In the listing below, the lines starting with the line with "R71L near target" and going on through the line with "## Y18P and F69N" are to be reproduced exactly, and only those.

### Record set
----
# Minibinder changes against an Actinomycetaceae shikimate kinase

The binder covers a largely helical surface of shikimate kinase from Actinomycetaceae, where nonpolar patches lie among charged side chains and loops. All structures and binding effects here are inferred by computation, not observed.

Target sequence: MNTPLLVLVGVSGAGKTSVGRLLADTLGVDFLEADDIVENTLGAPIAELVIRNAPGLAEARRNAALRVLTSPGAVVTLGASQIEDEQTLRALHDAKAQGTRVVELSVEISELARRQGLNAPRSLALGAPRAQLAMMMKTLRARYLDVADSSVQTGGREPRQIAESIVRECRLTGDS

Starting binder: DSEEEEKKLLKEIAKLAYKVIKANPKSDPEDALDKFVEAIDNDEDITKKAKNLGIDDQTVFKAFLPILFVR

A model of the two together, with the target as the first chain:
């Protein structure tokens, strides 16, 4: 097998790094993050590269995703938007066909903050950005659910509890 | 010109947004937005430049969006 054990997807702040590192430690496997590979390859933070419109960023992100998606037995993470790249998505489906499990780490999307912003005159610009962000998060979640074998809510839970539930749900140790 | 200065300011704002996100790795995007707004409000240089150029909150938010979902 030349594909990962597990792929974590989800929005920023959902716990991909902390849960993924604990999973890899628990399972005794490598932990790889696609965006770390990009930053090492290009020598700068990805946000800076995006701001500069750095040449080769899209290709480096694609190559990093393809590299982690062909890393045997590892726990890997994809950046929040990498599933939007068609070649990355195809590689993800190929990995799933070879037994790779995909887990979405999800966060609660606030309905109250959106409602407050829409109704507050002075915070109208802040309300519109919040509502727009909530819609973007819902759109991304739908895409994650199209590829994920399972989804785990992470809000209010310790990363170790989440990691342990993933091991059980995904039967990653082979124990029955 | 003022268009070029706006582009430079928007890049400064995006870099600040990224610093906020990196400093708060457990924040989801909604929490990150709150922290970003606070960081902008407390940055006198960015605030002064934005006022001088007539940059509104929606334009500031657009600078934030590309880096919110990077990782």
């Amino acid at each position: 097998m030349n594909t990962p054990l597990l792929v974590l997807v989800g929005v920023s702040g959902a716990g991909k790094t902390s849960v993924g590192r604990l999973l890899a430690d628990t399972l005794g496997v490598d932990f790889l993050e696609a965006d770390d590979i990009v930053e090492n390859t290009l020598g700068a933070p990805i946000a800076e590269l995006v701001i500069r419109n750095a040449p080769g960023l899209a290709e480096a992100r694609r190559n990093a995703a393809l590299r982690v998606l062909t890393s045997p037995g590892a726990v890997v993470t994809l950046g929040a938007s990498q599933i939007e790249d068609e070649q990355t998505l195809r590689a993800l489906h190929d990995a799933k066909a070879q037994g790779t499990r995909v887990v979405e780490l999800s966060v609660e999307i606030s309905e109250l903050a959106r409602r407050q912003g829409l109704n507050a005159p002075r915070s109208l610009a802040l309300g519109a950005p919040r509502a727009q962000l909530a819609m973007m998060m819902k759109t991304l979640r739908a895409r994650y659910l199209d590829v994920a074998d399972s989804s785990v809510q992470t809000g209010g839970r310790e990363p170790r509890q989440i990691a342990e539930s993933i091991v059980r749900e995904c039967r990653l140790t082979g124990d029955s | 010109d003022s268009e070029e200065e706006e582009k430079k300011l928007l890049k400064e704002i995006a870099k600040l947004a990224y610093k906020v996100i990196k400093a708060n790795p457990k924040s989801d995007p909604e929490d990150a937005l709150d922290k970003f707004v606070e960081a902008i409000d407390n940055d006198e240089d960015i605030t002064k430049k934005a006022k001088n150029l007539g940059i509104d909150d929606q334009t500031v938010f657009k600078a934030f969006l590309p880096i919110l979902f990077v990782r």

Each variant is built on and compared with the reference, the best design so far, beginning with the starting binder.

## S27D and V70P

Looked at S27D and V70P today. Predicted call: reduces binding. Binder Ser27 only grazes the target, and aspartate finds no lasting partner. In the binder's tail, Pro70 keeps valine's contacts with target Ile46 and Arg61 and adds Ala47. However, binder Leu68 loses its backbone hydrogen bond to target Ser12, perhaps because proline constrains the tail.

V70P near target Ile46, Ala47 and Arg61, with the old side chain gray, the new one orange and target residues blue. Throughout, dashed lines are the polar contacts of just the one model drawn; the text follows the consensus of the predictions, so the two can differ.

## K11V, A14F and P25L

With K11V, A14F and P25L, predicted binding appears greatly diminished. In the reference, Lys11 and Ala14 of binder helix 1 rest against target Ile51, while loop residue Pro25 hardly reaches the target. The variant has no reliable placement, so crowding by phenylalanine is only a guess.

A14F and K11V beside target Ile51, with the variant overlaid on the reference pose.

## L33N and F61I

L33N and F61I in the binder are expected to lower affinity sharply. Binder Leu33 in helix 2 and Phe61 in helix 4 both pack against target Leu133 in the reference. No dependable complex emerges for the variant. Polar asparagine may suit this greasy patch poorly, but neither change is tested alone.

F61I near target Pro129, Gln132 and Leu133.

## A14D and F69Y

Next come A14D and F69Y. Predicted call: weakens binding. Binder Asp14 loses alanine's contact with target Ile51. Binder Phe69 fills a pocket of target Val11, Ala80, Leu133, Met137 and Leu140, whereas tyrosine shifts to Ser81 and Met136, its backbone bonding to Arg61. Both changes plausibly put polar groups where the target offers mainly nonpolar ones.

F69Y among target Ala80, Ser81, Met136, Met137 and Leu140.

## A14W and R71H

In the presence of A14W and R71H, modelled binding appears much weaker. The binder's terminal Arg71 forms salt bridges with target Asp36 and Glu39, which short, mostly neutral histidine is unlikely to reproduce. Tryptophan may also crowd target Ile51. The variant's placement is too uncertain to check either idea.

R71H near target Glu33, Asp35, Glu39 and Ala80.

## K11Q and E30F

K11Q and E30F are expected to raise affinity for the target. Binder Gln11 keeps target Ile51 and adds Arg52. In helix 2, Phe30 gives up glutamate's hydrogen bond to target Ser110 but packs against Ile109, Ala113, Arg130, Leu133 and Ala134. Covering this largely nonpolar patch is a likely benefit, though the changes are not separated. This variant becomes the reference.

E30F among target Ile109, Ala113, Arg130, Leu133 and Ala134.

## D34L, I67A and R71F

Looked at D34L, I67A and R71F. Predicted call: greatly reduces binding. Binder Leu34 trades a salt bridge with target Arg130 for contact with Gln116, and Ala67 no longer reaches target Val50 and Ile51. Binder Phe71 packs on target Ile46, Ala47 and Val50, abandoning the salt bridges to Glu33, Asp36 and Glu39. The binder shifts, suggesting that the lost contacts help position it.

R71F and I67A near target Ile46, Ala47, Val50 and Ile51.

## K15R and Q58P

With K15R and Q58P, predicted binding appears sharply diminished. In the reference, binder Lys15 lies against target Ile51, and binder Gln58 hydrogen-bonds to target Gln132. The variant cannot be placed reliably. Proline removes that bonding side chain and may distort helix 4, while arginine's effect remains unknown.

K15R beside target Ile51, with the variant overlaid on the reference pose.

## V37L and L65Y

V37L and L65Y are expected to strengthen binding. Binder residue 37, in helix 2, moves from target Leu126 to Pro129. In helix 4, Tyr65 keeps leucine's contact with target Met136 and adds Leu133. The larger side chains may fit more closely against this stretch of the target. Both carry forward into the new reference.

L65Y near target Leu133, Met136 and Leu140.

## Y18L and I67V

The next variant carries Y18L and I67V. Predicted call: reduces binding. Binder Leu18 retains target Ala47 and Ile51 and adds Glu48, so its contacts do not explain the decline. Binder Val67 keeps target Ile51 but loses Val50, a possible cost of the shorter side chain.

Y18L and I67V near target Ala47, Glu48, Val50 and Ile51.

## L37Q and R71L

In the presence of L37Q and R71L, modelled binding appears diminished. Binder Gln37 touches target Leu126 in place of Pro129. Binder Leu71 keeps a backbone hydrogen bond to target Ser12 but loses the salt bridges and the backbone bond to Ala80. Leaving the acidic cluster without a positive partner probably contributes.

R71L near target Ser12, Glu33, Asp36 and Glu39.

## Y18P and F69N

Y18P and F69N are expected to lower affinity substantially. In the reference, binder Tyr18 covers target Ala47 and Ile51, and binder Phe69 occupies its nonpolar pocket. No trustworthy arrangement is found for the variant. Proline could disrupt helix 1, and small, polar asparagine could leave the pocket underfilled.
----
### Problem solution
R71L near target Ser12, Glu33, Asp36 and Glu39.

## Y18P and F69N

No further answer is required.